Pour rajouter au cynisme de la situation d’un système qui peine à se réinventer, on la menace de baisser le taux de son livret A pour faire tourner la machine (6000 euros de placement maxi, sympa mais on va quand même pas agiter dans la rue son petit livret jaune)… pas très sérieuse la révolution.
Du coup, les gens attendent que ça leur tombe sur la tête (il paraît que c’est très gaulois), les entrepreneurs en profitent pour écrémer en loucedé (30% d’affaires prudhommales en moins s’il vous plait), on négocie dans les couloirs des palais le prix du travail contre quelques positions pour ceux qui sauront passer la période sans trop en profiter…
Je crois surtout que cet attentisme que je constate tous les jours dans les entreprises françaises (qui finissent par se demander ce qu’elles attendent) est un miroir à la frilosité et un manque d’ouverture aux idées et surtout, aux autres… (parfois juste un manque de temps – on vous en veut pas – ou de culture – à mon avis, plus préoccupant…).

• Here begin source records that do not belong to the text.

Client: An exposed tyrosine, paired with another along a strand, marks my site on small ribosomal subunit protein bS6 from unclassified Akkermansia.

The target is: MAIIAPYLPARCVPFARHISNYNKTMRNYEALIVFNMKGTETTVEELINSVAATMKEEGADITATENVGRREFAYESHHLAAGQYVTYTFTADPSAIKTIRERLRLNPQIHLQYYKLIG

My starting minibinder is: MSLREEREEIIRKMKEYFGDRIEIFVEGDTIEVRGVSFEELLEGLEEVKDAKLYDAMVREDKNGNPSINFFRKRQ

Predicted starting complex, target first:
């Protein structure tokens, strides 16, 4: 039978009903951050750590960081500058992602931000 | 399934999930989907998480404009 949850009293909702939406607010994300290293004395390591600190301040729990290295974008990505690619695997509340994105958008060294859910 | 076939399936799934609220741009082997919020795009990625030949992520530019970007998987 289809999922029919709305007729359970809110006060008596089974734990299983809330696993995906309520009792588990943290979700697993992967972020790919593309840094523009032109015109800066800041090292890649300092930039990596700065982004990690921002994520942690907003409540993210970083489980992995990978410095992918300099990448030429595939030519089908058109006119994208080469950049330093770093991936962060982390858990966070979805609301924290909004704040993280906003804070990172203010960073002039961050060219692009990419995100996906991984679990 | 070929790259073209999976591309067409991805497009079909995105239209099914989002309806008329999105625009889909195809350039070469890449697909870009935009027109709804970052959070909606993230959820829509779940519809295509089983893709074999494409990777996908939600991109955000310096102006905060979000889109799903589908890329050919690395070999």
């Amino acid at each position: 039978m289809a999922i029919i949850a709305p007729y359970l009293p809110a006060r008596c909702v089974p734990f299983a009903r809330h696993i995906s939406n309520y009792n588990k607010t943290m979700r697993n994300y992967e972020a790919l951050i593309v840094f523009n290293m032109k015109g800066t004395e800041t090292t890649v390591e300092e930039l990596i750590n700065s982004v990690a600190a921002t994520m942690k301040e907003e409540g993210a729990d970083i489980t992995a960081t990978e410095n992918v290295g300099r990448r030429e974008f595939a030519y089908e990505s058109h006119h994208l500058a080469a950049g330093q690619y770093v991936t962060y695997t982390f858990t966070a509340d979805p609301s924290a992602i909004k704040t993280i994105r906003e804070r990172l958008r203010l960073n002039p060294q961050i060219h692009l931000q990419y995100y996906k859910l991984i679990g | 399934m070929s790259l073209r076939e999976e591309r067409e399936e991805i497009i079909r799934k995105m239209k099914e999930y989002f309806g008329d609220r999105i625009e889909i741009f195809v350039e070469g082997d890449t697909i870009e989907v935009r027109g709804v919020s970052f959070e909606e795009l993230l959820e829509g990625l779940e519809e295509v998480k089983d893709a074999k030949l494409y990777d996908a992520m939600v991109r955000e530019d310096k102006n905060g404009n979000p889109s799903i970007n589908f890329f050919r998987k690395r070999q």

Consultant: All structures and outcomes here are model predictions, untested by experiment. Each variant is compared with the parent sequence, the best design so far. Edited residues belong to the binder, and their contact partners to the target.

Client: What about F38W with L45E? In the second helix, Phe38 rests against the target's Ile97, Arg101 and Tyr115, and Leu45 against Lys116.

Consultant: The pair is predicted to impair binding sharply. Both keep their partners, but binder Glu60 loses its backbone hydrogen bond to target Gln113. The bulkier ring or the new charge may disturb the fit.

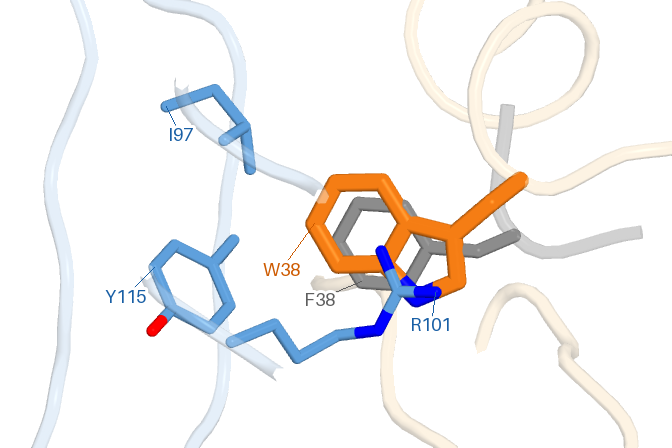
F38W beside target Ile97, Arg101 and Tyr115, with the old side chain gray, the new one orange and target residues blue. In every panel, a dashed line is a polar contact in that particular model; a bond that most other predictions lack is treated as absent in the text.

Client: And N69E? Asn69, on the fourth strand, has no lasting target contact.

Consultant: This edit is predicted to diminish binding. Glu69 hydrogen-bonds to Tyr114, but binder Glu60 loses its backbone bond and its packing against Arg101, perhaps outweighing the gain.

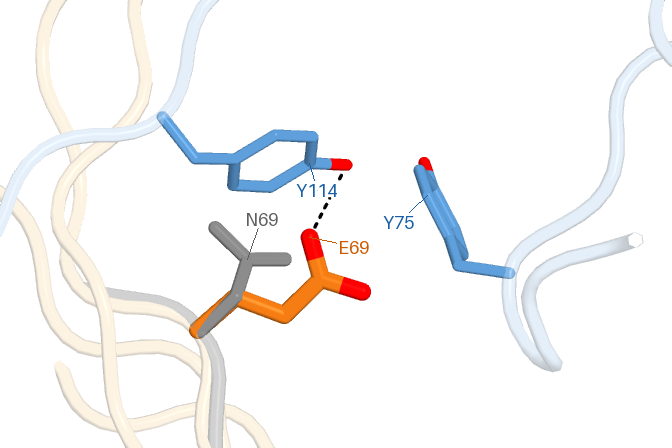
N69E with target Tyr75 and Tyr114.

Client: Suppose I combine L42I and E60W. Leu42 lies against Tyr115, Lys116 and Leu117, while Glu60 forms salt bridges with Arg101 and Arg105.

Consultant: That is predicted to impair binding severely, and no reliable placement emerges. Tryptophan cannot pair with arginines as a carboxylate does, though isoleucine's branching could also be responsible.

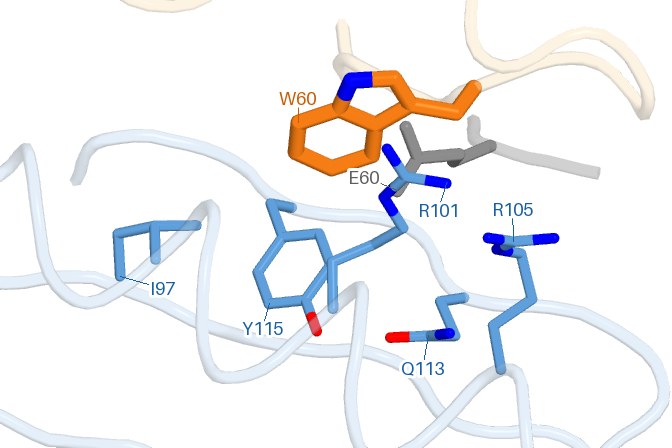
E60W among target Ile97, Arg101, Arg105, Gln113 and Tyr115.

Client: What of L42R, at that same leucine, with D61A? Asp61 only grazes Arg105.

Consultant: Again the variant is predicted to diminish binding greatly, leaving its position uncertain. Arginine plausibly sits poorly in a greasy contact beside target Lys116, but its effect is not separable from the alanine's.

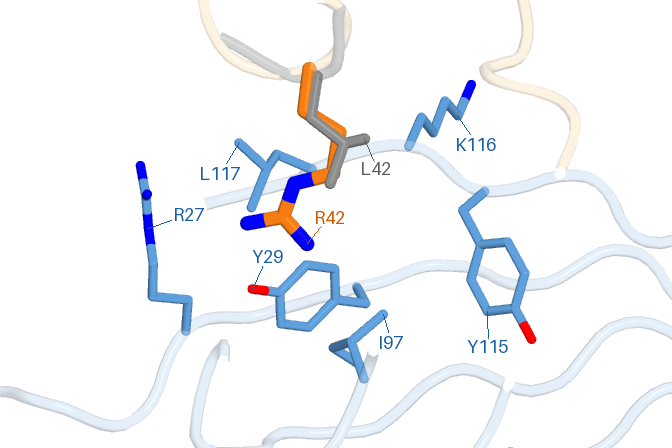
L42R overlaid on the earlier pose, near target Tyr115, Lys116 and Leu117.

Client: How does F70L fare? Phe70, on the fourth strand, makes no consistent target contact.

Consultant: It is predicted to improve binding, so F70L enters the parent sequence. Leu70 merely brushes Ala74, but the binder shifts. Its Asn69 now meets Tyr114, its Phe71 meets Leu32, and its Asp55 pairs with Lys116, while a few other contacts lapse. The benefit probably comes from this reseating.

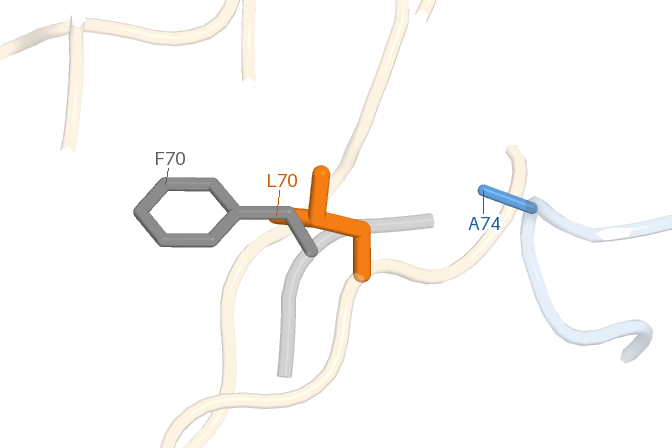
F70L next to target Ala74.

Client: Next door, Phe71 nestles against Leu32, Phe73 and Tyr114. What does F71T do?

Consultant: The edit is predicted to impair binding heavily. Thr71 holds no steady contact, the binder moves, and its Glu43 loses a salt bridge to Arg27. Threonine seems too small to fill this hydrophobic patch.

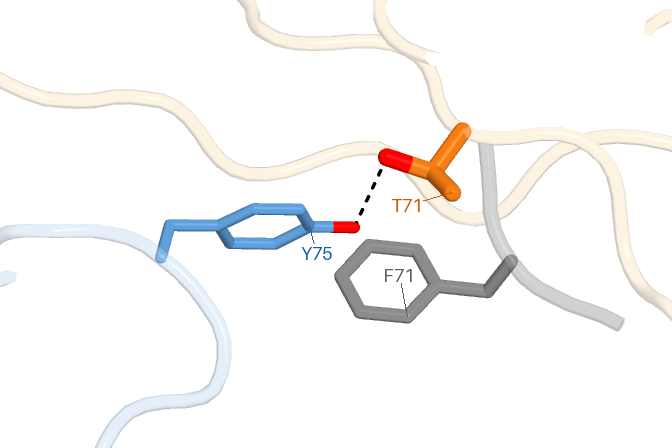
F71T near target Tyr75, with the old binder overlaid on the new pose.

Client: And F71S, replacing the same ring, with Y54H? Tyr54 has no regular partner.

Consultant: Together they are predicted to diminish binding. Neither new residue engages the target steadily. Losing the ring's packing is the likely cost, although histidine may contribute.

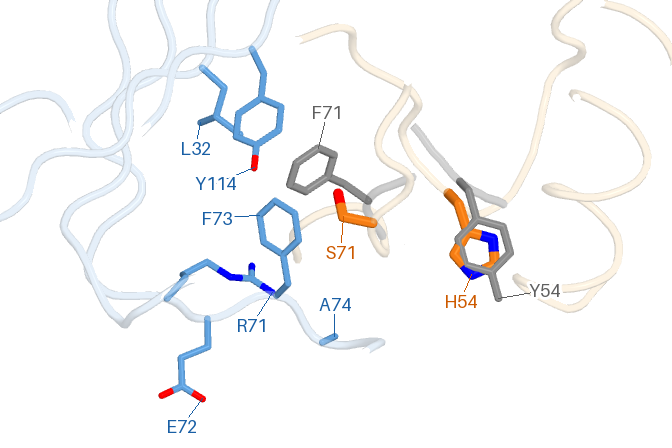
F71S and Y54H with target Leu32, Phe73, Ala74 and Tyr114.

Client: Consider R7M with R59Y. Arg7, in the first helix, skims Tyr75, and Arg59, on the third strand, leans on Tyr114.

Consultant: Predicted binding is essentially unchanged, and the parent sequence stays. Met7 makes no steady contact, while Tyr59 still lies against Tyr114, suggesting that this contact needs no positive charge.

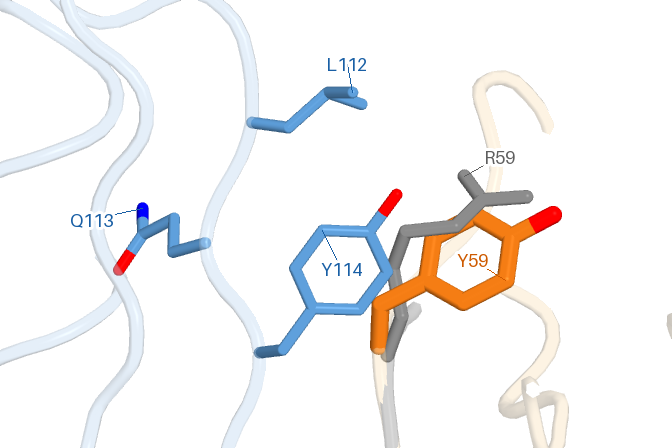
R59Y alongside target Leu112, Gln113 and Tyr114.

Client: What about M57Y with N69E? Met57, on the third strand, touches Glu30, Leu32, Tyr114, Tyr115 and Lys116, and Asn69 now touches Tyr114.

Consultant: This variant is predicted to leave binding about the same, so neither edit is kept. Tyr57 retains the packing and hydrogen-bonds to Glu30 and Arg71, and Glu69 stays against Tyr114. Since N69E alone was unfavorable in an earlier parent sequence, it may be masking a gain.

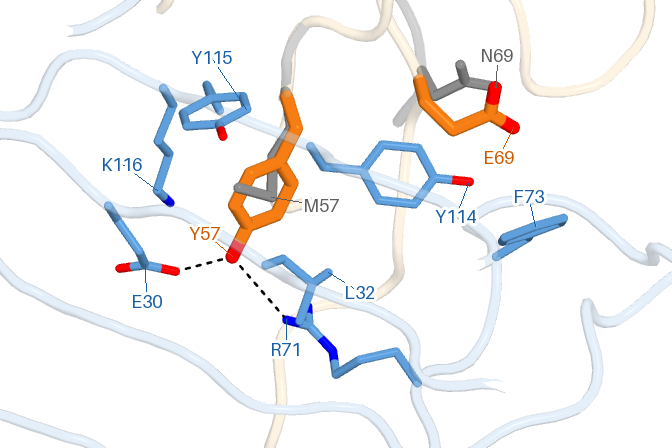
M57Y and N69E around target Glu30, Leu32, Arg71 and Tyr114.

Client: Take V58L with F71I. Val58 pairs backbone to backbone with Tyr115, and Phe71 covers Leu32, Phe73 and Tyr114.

Mais si vous n’engagez pas de vastes réflexions sur les chantiers d’avenir (faut s’y faire 2009 est mort, faut sauter la classe et penser à deux ans), ne dépensez pas votre argent… a quoi passez vous votre temps en ce moment chers annonceurs ??? Nous avons là une belle et tragique opportunité de réinventer nos relations avec nos publics, nos marchés, le sens de nos marques … a quoi servent-elle elles aussi si elles ne défendent aucune valeur ni aucun usage ??